Wid.5129126
-
分级 少年 同性(男)
警示 脱离原型
原型 偶像梦幻祭 朔间零 , 羽风薰
标签 零薰
状态 已完结
文集 夜曲
-
163
4
2024-10-31 19:52
此为《夜曲》之下篇
月王零×蝎毒薰,经典搭配经典风味
重度ooc/瞎编/逻辑坏死预警
Nocturne No. 4 in F Major, Op. 15, No. 1
6.
薰对那场车难的记忆如同白纸,依靠姆妈的讲述才能拼凑大概。
姆妈是在一片马车的废墟里找到他的。那时她正准备去采些草药,不远处传来的嘹亮的啼哭惊扰了她。
她拨开郁郁葱葱的灌木发现一辆毁损的马车,烧焦的样子让人辨不清它原本的颜色。
扒开炭黑的锋利的木块,她看见一具烧得面目全非的女性,她的怀里紧紧抱着一个孩子。幼童因无法呼吸,小小的脸蛋憋得通红,难受得大哭着。

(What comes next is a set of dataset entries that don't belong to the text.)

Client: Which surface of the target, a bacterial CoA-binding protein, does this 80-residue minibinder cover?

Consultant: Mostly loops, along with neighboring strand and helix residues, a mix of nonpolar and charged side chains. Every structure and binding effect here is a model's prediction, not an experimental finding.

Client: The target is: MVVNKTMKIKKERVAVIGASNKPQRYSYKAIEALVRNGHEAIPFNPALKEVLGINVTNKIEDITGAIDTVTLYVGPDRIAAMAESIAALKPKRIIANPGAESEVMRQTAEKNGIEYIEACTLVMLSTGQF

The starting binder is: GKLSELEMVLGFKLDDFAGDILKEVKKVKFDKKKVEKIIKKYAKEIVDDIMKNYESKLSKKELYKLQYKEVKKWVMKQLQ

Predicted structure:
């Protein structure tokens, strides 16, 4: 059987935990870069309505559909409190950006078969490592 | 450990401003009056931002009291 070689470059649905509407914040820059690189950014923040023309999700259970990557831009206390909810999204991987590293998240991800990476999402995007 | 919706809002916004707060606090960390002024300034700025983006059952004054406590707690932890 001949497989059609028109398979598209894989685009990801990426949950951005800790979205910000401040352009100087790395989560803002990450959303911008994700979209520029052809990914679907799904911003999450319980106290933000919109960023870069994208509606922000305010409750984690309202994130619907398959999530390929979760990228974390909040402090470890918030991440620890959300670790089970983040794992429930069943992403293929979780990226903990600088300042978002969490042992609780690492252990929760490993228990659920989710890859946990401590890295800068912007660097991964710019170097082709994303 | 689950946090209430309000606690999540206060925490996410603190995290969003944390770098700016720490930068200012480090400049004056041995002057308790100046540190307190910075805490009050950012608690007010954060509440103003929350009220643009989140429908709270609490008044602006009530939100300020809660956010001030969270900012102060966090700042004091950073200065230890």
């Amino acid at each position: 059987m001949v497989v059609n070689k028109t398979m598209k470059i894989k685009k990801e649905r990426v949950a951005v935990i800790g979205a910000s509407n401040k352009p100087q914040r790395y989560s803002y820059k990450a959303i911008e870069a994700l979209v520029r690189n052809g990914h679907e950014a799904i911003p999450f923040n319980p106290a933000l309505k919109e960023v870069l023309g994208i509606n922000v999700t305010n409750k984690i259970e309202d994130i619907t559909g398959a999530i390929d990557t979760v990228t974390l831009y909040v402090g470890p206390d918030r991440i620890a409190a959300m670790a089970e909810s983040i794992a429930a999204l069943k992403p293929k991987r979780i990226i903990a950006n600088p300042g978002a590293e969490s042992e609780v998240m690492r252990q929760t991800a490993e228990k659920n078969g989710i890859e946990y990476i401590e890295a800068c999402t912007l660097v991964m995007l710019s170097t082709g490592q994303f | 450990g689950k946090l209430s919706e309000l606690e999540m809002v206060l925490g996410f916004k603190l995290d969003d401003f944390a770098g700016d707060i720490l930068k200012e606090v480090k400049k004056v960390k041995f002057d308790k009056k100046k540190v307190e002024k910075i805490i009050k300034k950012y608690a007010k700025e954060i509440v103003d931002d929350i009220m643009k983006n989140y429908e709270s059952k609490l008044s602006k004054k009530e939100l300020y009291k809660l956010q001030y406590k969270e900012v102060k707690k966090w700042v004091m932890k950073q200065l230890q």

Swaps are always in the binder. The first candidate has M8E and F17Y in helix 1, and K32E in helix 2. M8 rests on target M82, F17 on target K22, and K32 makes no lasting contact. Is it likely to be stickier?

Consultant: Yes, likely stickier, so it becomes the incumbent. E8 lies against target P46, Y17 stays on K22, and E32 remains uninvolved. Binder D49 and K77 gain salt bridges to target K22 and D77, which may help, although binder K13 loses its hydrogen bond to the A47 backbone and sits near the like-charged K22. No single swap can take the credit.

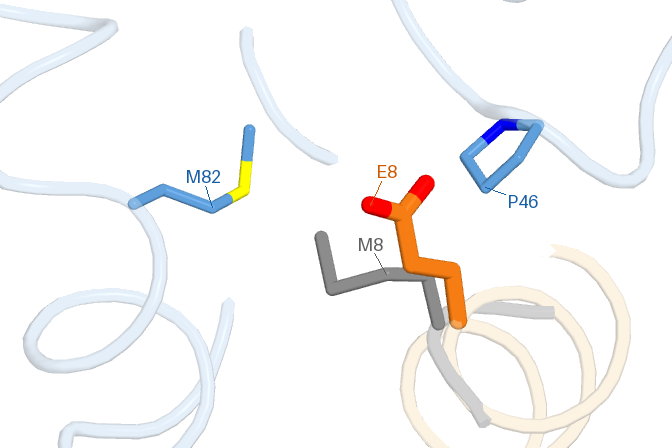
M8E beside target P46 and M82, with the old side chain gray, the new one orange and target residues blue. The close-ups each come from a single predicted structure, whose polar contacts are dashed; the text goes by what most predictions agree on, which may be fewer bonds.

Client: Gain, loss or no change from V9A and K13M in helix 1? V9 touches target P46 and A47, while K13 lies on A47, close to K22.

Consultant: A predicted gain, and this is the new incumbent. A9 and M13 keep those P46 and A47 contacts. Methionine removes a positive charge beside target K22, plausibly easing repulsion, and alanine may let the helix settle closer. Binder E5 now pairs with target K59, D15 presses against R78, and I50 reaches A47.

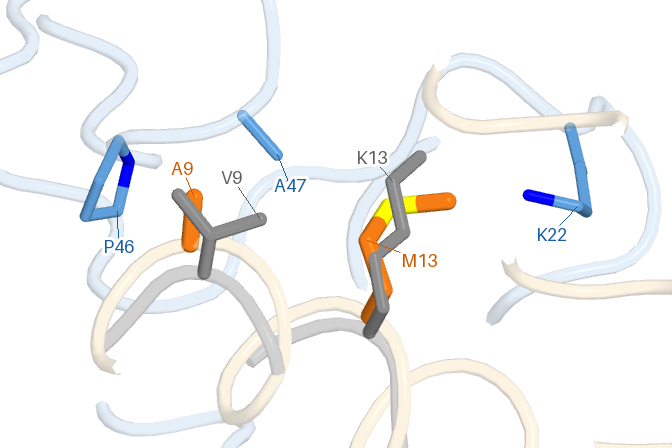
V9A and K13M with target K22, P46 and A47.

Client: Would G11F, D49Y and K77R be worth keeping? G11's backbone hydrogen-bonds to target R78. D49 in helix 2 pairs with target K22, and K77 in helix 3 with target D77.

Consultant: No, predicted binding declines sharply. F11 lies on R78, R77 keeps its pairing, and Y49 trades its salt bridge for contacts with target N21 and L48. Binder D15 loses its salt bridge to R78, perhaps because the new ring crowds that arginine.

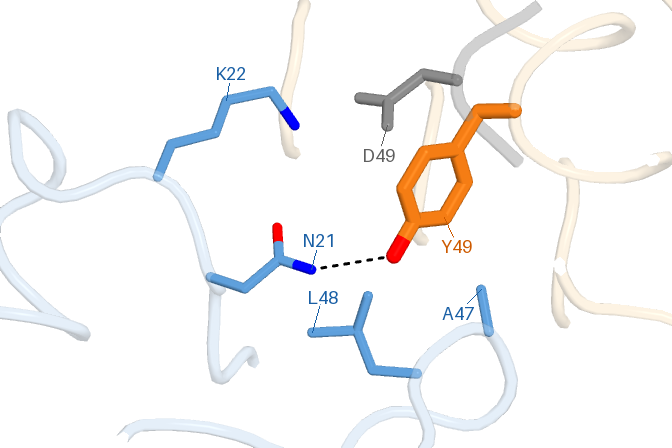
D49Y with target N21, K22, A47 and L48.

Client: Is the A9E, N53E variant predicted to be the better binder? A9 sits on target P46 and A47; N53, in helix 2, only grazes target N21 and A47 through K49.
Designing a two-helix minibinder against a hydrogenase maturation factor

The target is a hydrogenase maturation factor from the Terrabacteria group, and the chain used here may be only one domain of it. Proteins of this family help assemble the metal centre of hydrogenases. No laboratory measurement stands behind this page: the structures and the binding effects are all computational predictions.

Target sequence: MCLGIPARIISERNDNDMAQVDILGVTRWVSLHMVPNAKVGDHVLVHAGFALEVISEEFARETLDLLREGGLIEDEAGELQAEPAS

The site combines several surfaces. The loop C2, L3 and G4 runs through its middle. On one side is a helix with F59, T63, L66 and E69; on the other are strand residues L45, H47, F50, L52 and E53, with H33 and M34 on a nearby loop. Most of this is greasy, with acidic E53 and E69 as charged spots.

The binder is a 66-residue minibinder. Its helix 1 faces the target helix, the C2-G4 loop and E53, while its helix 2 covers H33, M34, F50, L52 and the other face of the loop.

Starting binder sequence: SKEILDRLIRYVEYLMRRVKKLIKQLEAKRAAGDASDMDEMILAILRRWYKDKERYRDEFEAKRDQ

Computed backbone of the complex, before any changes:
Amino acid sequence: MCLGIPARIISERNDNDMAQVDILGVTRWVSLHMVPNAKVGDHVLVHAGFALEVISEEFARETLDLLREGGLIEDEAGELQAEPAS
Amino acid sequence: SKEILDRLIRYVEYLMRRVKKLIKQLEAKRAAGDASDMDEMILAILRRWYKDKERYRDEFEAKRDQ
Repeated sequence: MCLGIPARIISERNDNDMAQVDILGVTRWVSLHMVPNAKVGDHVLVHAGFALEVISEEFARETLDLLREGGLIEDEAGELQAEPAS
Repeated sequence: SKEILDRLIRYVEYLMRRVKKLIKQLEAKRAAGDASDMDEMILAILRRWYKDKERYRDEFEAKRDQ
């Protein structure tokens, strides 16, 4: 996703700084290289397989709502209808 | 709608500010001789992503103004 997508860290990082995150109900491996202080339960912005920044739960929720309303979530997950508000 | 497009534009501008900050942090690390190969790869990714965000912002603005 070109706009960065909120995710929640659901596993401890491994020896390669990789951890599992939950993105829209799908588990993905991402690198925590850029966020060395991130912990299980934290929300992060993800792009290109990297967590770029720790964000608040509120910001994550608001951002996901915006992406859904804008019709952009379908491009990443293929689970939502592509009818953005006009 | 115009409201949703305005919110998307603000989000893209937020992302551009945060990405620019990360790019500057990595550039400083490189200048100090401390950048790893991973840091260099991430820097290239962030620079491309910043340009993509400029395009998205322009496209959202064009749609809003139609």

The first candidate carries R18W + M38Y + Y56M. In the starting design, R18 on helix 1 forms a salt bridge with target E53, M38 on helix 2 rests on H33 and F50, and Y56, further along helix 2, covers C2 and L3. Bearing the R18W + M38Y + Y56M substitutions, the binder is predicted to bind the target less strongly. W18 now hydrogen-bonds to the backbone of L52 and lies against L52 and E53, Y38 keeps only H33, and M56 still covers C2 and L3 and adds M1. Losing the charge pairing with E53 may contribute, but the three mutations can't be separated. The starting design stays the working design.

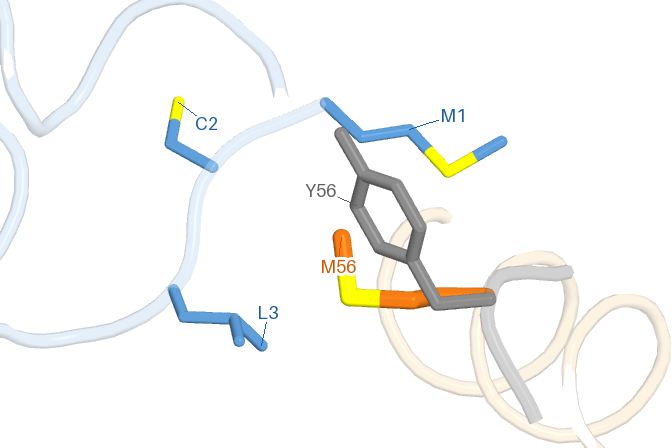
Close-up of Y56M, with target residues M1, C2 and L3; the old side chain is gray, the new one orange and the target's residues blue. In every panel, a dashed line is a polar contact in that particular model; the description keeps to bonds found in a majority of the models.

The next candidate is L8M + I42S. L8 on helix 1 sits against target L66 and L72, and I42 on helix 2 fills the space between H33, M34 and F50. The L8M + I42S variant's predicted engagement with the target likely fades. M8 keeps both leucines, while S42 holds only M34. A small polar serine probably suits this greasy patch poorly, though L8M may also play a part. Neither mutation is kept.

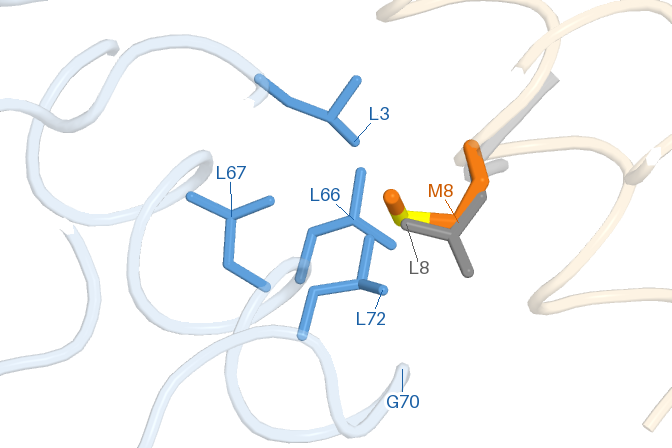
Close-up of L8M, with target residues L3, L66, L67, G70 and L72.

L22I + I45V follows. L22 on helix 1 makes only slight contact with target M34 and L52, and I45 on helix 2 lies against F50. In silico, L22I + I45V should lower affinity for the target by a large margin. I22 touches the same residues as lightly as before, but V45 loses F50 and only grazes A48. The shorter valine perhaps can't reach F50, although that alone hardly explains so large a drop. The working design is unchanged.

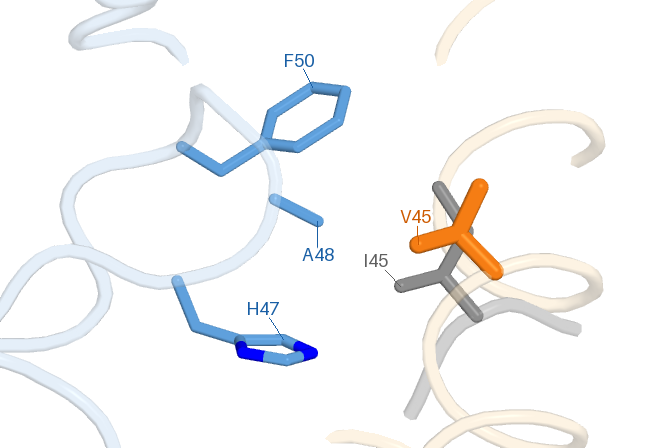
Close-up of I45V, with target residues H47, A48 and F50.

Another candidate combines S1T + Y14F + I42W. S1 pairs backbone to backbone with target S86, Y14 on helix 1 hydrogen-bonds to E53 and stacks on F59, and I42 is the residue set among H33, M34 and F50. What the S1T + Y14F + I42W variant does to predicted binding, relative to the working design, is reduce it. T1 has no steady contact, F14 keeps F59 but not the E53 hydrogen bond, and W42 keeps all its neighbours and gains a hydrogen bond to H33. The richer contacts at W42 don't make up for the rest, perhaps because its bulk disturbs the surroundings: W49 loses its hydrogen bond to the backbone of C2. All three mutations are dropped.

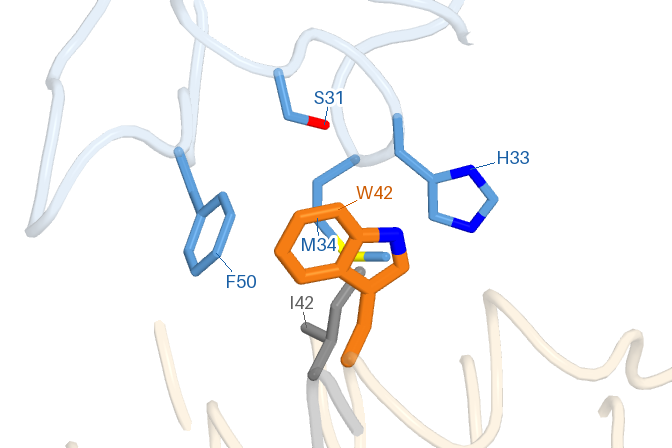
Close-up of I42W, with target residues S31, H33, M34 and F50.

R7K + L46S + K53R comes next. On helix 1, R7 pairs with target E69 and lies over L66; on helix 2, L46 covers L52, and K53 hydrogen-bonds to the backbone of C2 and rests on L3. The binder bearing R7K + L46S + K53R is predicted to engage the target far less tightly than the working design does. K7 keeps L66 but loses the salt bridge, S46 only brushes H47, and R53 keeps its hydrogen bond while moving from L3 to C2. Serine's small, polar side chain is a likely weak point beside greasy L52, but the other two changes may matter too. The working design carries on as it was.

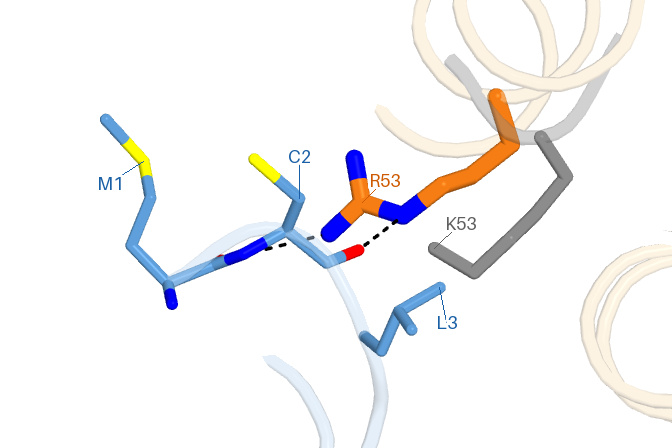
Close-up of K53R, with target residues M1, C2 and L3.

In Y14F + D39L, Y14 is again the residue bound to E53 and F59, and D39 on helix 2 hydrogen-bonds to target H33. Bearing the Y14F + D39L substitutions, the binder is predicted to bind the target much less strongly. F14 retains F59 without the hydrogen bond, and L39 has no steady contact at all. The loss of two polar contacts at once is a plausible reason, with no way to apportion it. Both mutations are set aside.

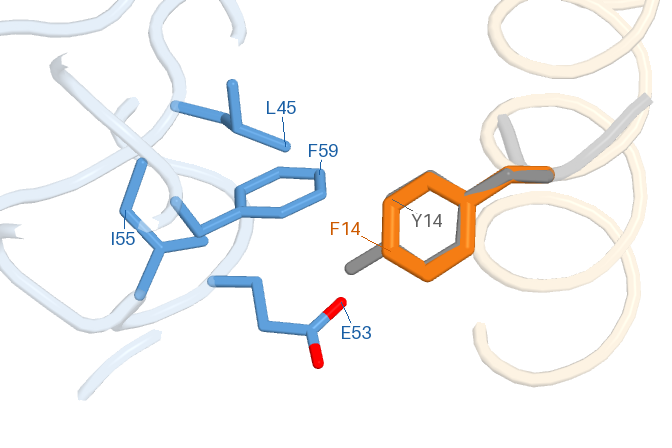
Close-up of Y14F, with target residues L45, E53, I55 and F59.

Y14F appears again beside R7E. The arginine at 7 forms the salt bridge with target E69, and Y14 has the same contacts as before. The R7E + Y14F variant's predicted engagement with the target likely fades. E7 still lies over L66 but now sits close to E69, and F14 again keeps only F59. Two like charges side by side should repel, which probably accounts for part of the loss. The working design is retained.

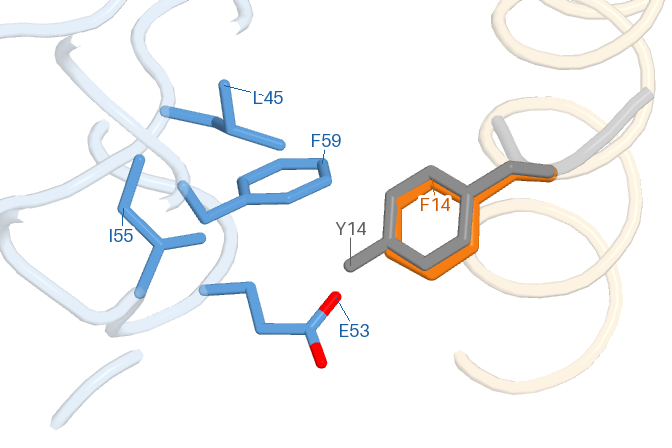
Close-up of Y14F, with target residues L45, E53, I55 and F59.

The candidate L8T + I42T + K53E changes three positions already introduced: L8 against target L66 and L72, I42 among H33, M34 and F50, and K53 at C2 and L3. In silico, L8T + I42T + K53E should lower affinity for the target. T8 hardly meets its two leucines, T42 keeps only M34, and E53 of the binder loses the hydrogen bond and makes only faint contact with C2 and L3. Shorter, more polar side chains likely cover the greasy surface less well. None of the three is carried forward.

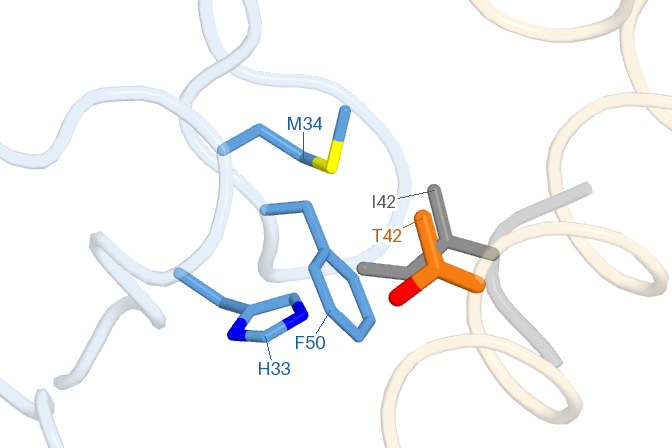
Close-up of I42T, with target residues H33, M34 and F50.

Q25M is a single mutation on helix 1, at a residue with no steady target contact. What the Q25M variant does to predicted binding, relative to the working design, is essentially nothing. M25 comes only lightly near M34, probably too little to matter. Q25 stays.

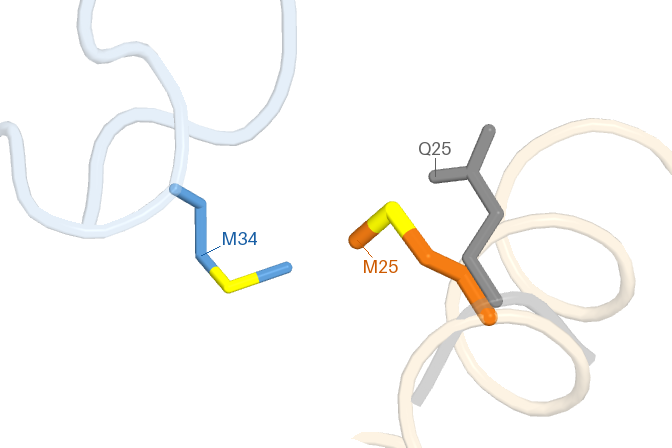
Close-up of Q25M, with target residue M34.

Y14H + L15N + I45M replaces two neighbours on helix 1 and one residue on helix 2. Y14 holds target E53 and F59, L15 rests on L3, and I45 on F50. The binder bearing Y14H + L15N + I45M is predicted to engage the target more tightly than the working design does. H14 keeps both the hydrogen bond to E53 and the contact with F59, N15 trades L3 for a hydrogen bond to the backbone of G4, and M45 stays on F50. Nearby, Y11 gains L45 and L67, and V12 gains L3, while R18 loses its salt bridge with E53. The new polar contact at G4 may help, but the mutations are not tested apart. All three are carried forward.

她使出最大的力气把女人的手臂掰开,孩子掉进她的怀里。
姆妈说那时候的他小小一只,金色的头发摸起来很柔软,像最昂贵的金丝线。他对着她笑,盛春的鲜花就全部开放了。灰色的眼睛在光的折射下变幻着斑斓的颜色,像有天际的霓虹藏进了他的眼底。
姆妈将他带回了家中。
小屋的花园,成了薰记忆里最初的摇篮。
姆妈对捡孩子这件事似乎情有独钟。在薰来到这个家庭之前,他就已经有了好几位姐妹——她们大多是姆妈在森林里发现的。女孩们为他的遭遇感到悲伤,纷纷将丰硕的瓜果和甜蜜的糖块分给他。
他坦然享受着姐姐的宠爱和妹妹的撒娇,每天唯一做的只有唱姆妈教给他们的童谣,夜莺般的歌声总能换得家人的掌声和夸奖。
无聊的时候他就写蹩脚的诗歌,自不量力地递到姆妈面前。但无论怎样糟糕,温柔的她总会称他小诗人,在他的眼角轻吻,大地般沙哑温润的声音哄着他睡去。
泛着青草芳香的绿地,坩埚里药草残留的微微苦涩,姐姐们催他吃饭的无奈语调,姆妈留在他耳边的童谣,大家围着炉火一起唱的圣歌……这些东西构成了那些棉花糖般的日子,在清晨含着露水的阳光里闪着粼粼的波光。
有一天,薰躲了懒。贪睡的小狐狸在梦的触须里消磨了半个早晨。当他从松饼的绵软中迷蒙醒来,透过窗棂他看见一个陌生的身影坐在花园的矮香柏下。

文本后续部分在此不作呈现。